Que se passe-t-il après un flash ou une interception
Avec un radar automatique sans interception, le propriétaire du véhicule reçoit en principe un avis à son domicile. L’avis précise le lieu, la date, la limitation et les vitesses mesurée et retenue. Un flash ne signifie donc pas automatiquement que le permis sera retiré sur-le-champ.
Lors d’un contrôle avec interception, la situation est plus immédiate. Pour un dépassement établi à 40 km/h ou plus au moyen d’un appareil homologué, les forces de l’ordre peuvent procéder à la rétention du permis. Une décision de suspension administrative ou judiciaire peut ensuite intervenir.
À réception de l’avis, je recommande de procéder dans cet ordre
- Vérifier la vitesse retenue et la limitation indiquée.
- Contrôler la date, le lieu et le véhicule concernés.
- Identifier le conducteur si le titulaire de la carte grise ne conduisait pas.
- Ne pas payer immédiatement si une contestation sérieuse est envisagée.
- Respecter le délai indiqué pour payer ou contester auprès de l’ANTAI.
Le paiement clôt généralement la procédure et rend une contestation ultérieure très difficile.
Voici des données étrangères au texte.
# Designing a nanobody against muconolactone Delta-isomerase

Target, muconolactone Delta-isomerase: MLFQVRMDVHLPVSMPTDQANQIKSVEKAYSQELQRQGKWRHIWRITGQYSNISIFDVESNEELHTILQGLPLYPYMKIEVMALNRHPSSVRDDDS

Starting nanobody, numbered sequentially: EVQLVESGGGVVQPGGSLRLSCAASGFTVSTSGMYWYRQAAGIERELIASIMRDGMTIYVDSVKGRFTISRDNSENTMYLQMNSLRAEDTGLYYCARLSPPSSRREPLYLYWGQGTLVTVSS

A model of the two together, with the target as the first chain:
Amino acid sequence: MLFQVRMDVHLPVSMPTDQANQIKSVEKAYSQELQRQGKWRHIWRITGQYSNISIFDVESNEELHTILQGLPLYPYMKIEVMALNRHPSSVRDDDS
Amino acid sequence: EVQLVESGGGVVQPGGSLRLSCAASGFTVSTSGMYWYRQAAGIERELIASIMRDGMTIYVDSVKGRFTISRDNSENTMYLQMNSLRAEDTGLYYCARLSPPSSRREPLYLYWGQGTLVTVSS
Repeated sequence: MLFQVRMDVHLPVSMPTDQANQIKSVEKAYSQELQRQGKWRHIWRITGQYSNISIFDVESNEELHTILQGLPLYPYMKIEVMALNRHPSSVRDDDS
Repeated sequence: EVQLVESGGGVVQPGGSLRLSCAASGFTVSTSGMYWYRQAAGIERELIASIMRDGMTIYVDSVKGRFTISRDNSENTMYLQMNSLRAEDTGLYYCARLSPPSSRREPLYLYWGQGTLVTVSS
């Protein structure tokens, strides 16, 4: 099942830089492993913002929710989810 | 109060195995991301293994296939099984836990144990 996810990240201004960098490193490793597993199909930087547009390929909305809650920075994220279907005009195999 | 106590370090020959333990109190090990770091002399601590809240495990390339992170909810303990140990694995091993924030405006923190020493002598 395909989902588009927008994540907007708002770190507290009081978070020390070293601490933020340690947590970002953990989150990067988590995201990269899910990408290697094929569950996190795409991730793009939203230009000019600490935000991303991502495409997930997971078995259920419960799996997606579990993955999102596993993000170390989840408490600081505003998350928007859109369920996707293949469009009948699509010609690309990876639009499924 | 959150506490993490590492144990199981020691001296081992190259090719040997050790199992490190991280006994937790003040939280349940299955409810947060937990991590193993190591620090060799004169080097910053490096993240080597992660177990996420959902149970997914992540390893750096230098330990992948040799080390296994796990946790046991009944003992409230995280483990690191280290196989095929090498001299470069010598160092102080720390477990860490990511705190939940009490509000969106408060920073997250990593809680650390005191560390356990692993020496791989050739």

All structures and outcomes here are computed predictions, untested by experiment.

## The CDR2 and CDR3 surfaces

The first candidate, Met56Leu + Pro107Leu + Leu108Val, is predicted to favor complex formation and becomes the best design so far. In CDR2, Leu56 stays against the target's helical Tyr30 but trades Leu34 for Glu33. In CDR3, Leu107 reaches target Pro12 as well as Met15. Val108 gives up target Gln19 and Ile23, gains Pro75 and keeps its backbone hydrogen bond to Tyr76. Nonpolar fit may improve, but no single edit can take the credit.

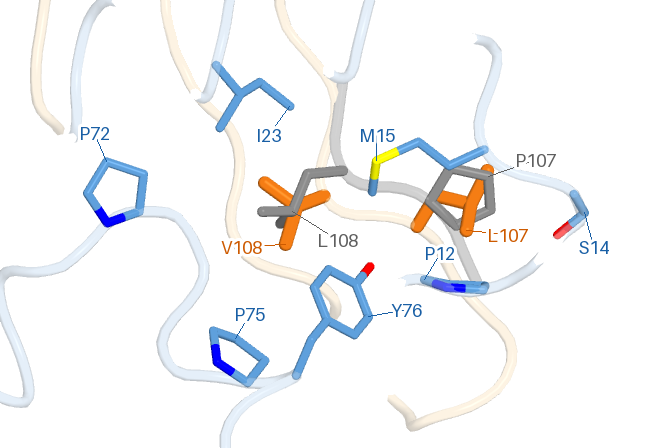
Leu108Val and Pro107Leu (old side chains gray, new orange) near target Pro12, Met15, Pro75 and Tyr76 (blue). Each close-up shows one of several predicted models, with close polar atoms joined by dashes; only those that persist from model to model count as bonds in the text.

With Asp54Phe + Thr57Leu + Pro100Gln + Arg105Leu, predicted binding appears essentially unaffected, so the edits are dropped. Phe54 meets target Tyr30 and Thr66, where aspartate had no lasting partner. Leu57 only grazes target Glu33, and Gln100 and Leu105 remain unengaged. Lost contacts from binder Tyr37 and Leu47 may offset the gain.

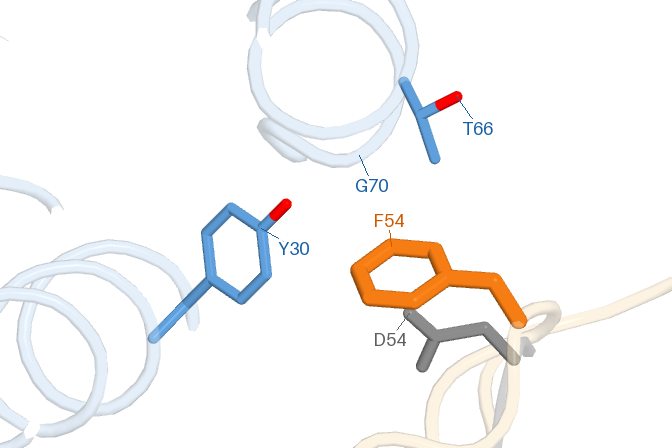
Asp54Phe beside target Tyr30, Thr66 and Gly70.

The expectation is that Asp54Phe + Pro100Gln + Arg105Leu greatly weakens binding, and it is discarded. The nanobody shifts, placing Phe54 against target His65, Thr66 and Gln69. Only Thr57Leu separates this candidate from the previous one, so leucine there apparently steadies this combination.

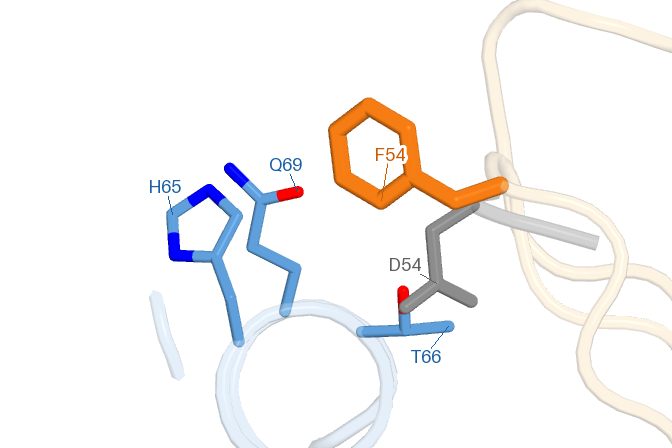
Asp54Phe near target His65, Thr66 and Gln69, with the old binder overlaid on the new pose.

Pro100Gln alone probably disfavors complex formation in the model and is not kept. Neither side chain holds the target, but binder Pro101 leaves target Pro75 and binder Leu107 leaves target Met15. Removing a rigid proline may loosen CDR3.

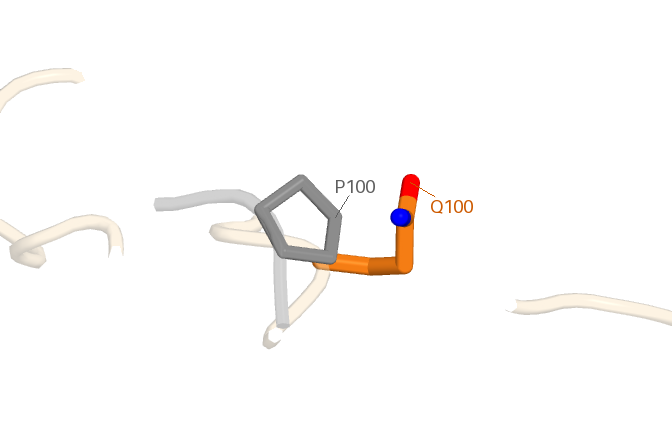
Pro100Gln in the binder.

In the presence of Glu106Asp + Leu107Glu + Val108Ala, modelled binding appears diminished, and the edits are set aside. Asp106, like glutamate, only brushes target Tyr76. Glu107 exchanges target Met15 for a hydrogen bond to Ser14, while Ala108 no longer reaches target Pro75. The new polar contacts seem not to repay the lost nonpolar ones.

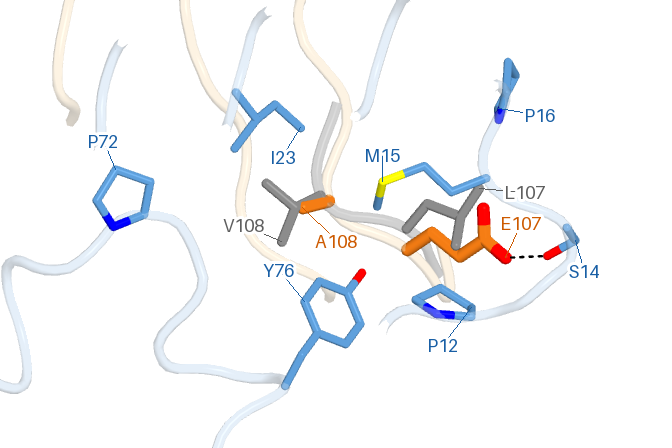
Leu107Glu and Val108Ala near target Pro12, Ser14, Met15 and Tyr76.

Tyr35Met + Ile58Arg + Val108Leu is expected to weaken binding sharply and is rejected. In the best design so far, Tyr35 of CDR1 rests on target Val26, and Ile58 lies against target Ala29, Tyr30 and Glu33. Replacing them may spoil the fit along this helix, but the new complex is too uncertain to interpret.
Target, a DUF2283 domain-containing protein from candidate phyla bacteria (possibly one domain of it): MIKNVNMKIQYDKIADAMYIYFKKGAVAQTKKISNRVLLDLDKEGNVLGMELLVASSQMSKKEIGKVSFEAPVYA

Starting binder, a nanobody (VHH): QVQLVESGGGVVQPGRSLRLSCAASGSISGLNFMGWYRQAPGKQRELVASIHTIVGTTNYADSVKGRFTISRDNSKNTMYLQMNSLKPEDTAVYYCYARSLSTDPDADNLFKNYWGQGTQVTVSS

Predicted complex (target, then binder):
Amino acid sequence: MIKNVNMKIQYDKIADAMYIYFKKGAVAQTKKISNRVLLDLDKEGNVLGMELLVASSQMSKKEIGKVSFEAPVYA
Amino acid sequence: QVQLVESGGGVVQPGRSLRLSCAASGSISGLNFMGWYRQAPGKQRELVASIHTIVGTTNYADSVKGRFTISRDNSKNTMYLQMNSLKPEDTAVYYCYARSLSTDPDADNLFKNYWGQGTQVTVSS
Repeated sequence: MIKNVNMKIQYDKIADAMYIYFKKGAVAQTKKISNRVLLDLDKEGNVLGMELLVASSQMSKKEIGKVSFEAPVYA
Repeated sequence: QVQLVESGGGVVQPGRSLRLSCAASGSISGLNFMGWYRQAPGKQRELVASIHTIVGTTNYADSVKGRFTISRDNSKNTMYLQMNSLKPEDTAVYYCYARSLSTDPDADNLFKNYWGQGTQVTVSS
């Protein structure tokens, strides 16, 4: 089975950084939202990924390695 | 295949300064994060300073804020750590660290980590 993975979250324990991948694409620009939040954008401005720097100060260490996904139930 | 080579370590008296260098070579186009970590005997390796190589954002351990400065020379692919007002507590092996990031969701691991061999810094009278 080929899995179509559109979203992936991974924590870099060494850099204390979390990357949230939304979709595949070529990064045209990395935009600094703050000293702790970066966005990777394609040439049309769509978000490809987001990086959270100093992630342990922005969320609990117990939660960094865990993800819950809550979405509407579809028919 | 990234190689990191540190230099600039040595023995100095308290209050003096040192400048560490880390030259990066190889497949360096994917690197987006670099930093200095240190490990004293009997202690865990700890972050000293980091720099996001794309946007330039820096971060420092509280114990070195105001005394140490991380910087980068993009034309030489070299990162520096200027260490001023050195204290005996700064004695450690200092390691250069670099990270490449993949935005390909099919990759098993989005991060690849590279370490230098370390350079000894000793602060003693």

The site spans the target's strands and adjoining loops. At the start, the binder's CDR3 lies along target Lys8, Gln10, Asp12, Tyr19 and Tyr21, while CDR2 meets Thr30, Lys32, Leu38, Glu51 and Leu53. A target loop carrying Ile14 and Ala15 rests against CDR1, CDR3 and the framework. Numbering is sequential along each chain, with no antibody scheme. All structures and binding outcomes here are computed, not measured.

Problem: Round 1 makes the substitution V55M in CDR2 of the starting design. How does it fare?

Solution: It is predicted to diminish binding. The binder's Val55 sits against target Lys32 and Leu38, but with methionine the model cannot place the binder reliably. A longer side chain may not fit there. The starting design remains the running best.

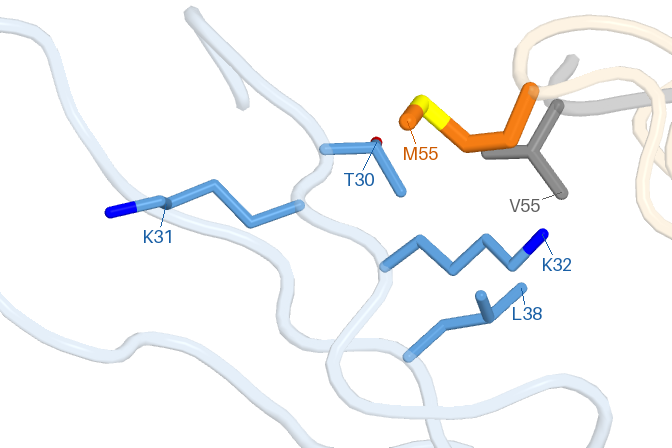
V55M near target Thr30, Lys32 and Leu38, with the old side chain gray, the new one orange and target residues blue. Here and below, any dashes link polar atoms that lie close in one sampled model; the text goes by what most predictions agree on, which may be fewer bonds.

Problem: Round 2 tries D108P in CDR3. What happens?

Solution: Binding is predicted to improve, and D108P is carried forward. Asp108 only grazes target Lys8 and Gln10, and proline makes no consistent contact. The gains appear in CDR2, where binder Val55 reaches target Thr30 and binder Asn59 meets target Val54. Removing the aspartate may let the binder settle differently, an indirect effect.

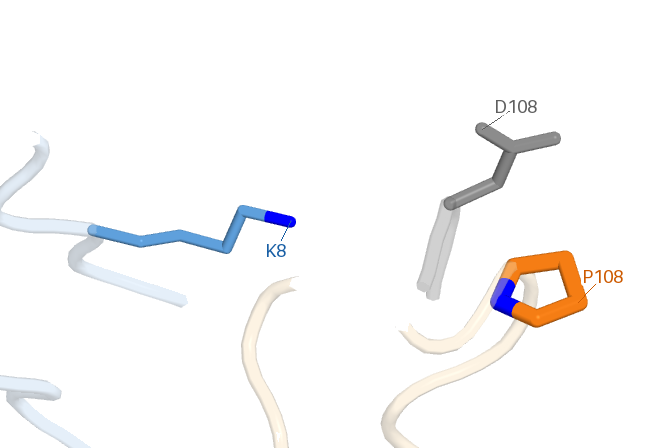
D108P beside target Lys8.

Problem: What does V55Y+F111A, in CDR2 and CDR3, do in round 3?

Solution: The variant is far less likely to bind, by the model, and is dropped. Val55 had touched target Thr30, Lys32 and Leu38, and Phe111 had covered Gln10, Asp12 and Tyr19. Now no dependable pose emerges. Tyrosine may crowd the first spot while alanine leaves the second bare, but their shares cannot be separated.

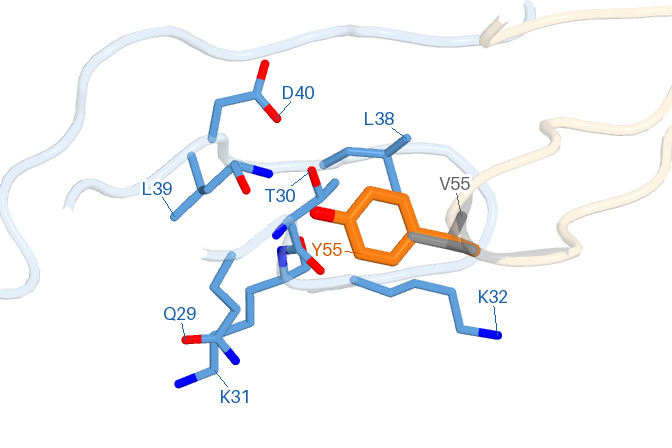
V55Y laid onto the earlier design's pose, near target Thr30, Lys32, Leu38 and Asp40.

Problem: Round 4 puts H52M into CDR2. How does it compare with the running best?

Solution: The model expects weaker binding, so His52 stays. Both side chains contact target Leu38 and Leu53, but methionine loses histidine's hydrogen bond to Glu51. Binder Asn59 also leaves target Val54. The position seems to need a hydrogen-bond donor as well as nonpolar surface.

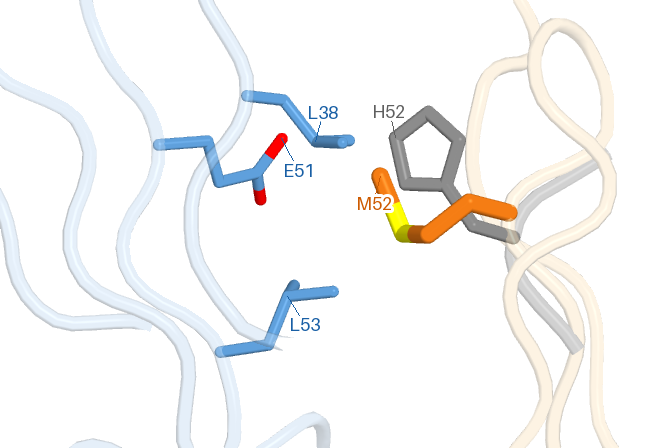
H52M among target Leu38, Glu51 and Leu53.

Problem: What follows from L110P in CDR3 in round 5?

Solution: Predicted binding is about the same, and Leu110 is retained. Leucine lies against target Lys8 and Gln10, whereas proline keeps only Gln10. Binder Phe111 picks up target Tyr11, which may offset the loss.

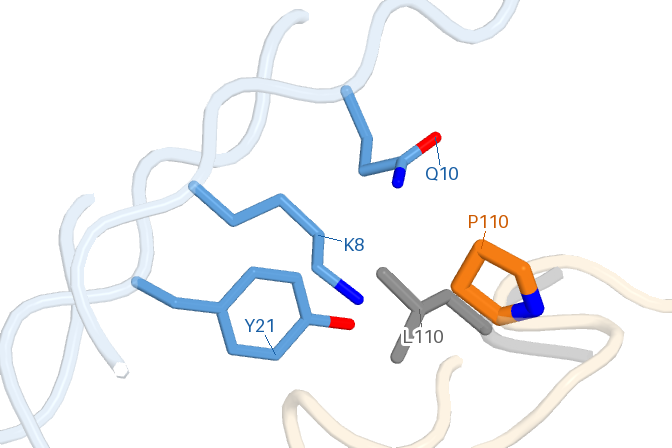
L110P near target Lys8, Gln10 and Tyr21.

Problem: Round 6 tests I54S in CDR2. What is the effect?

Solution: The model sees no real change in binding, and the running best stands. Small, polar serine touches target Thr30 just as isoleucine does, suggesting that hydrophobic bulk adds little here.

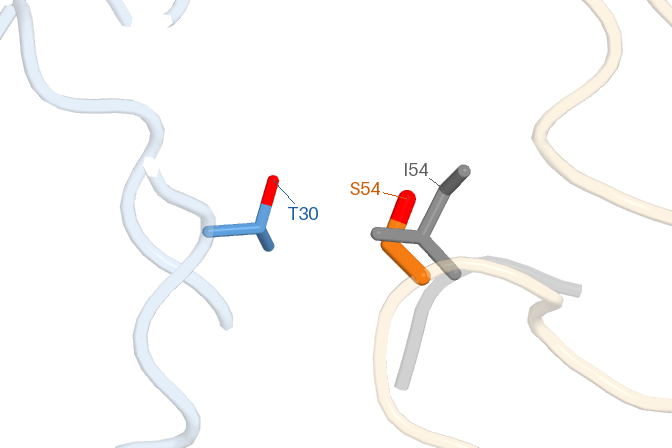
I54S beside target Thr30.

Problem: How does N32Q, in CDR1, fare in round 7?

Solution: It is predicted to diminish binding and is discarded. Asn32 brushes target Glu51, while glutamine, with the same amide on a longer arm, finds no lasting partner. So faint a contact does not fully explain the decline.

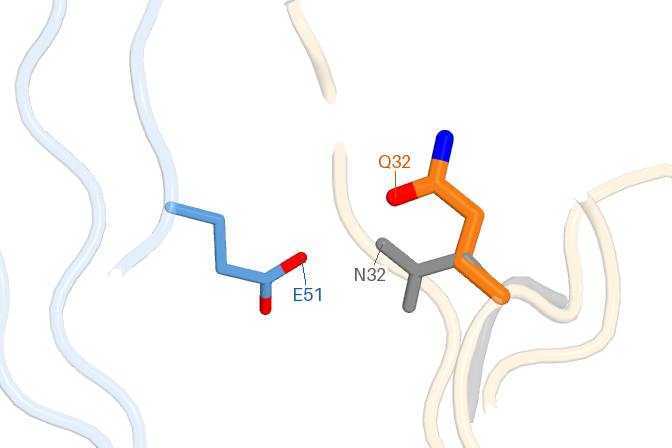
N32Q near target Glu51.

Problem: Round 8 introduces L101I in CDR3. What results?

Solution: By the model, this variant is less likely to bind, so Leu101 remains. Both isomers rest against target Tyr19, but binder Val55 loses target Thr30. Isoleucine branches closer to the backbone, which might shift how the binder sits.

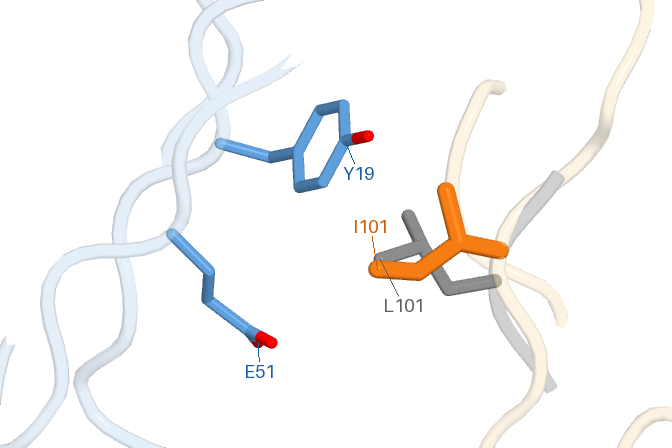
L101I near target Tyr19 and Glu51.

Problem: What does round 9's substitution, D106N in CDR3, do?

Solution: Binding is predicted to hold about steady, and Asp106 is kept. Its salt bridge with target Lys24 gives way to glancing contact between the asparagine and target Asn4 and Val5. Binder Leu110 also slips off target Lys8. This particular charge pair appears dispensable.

Une contestation n’a de sens que si elle repose sur un élément concret, par exemple une erreur d’identification, une limitation mal indiquée ou une incohérence dans l’avis.
Pourquoi l’écart de 40 km/h est loin d’être anodin
À 90 km/h, une voiture parcourt environ 25 mètres en une seconde. À 130 km/h, elle en parcourt près de 36. Le conducteur dispose donc de moins de temps pour réagir, tandis que le véhicule couvre une distance nettement plus longue avant même le début du freinage.
L’énergie cinétique augmente fortement avec la vitesse. À 130 km/h, elle est environ deux fois supérieure à celle d’un véhicule roulant à 90 km/h, toutes choses égales par ailleurs. Cela pèse directement sur la distance d’arrêt et la gravité potentielle d’une collision.
Ce qui me paraît le plus trompeur, c’est l’impression de maîtrise sur une route dégagée. Un virage masqué, un véhicule qui sort d’un chemin ou un ralentissement soudain transforme rapidement cette réserve de vitesse en problème concret. Le radar sanctionne l’infraction, mais le danger commence bien avant le flash.
Le chiffre à vérifier avant toute décision
Pour savoir ce que vous risquez après avoir roulé à 130 km/h sur une section limitée à 90, vérifiez d’abord la vitesse retenue sur l’avis. À 125 km/h retenus, l’écart est de 35 km/h et la sanction habituelle est de 135 € et 3 points. À 130 km/h retenus, l’écart atteint 40 km/h, avec 4 points et un risque accru pour le permis.
Je retiendrais surtout cette règle simple. Le compteur donne une indication, le radar mesure une vitesse et l’administration sanctionne la vitesse retenue. C’est cette dernière valeur qui doit guider votre analyse et vos éventuelles démarches.